RECORDS PROVIDED:
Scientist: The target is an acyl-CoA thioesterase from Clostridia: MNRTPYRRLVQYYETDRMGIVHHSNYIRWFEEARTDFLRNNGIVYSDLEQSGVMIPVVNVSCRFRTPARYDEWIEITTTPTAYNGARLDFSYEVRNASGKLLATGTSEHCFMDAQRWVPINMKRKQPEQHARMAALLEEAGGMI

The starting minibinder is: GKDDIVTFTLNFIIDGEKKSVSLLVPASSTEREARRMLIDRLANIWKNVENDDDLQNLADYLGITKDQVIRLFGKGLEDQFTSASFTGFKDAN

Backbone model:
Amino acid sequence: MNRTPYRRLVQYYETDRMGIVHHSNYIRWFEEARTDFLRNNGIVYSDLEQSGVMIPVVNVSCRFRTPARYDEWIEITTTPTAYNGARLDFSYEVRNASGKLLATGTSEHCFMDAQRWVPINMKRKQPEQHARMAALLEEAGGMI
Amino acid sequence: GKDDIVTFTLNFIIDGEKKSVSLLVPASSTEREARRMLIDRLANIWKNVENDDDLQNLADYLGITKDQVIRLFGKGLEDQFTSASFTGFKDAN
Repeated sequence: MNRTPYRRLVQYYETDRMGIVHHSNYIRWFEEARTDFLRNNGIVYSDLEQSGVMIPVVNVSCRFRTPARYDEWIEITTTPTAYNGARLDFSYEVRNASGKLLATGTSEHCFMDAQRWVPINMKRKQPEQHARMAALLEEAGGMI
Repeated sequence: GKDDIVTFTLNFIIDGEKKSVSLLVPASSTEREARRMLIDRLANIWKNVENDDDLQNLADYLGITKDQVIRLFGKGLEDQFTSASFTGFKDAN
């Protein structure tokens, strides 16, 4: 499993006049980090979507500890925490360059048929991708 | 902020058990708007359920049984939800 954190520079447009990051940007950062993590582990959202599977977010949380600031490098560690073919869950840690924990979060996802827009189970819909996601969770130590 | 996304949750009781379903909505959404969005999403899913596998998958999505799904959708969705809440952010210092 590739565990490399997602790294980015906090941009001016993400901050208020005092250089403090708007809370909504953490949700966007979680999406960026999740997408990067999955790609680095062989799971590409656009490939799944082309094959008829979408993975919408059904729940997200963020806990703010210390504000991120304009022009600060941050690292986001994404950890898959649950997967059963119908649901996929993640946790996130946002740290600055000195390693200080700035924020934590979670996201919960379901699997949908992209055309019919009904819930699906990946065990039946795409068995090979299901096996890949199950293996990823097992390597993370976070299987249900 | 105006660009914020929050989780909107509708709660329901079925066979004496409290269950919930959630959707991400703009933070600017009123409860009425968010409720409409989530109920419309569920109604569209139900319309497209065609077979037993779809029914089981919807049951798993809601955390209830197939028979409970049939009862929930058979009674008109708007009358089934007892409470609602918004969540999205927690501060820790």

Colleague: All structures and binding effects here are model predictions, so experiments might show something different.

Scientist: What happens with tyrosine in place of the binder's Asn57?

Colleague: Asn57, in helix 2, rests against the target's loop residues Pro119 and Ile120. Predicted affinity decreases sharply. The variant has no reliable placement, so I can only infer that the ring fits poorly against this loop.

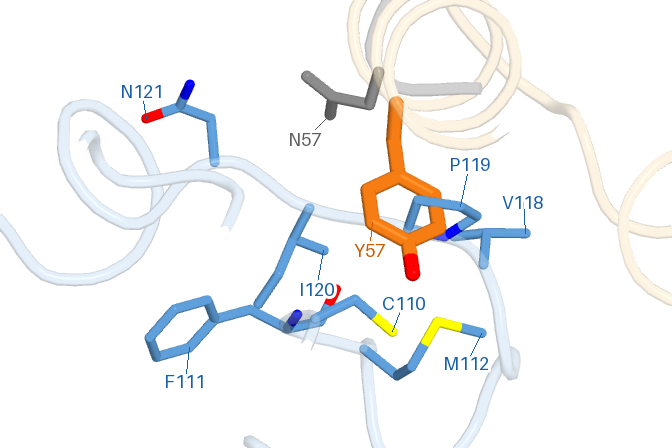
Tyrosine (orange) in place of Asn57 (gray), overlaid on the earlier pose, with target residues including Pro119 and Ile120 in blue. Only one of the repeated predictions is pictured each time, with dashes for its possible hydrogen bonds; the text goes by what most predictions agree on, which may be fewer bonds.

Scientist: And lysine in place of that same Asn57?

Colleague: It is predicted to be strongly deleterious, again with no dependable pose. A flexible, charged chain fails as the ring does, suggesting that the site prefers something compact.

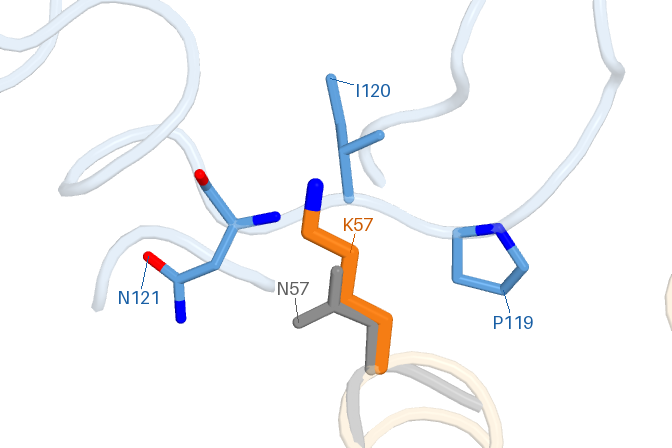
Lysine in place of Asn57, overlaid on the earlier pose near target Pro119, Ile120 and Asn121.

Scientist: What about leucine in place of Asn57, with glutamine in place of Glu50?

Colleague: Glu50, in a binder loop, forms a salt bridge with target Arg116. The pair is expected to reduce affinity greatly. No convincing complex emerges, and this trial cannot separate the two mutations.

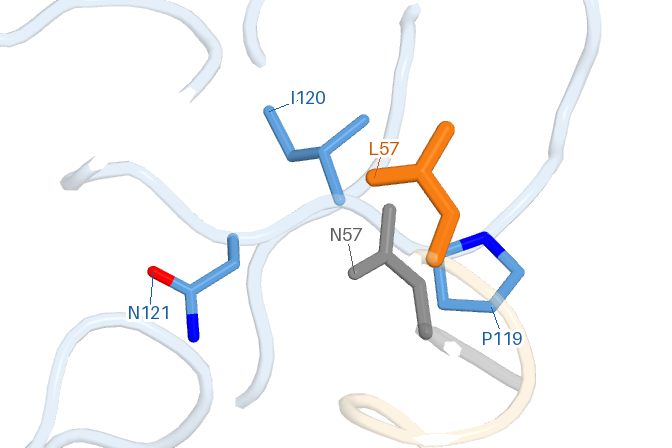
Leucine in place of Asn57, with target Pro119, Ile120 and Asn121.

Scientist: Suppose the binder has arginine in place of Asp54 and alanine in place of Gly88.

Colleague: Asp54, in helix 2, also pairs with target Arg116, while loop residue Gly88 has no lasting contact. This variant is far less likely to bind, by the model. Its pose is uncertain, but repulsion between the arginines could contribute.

INSTRUCTIONS FOR THE TASK: What lines above run from the one with "Colleague: All structures" to the one with "Scientist: What about"? Give them again exactly, ends included, and leave the pictures out.

RESPONSE AREA:
Colleague: All structures and binding effects here are model predictions, so experiments might show something different.

Scientist: What happens with tyrosine in place of the binder's Asn57?

Colleague: Asn57, in helix 2, rests against the target's loop residues Pro119 and Ile120. Predicted affinity decreases sharply. The variant has no reliable placement, so I can only infer that the ring fits poorly against this loop.

Tyrosine (orange) in place of Asn57 (gray), overlaid on the earlier pose, with target residues including Pro119 and Ile120 in blue. Only one of the repeated predictions is pictured each time, with dashes for its possible hydrogen bonds; the text goes by what most predictions agree on, which may be fewer bonds.

Scientist: And lysine in place of that same Asn57?

Colleague: It is predicted to be strongly deleterious, again with no dependable pose. A flexible, charged chain fails as the ring does, suggesting that the site prefers something compact.

Lysine in place of Asn57, overlaid on the earlier pose near target Pro119, Ile120 and Asn121.

Scientist: What about leucine in place of Asn57, with glutamine in place of Glu50?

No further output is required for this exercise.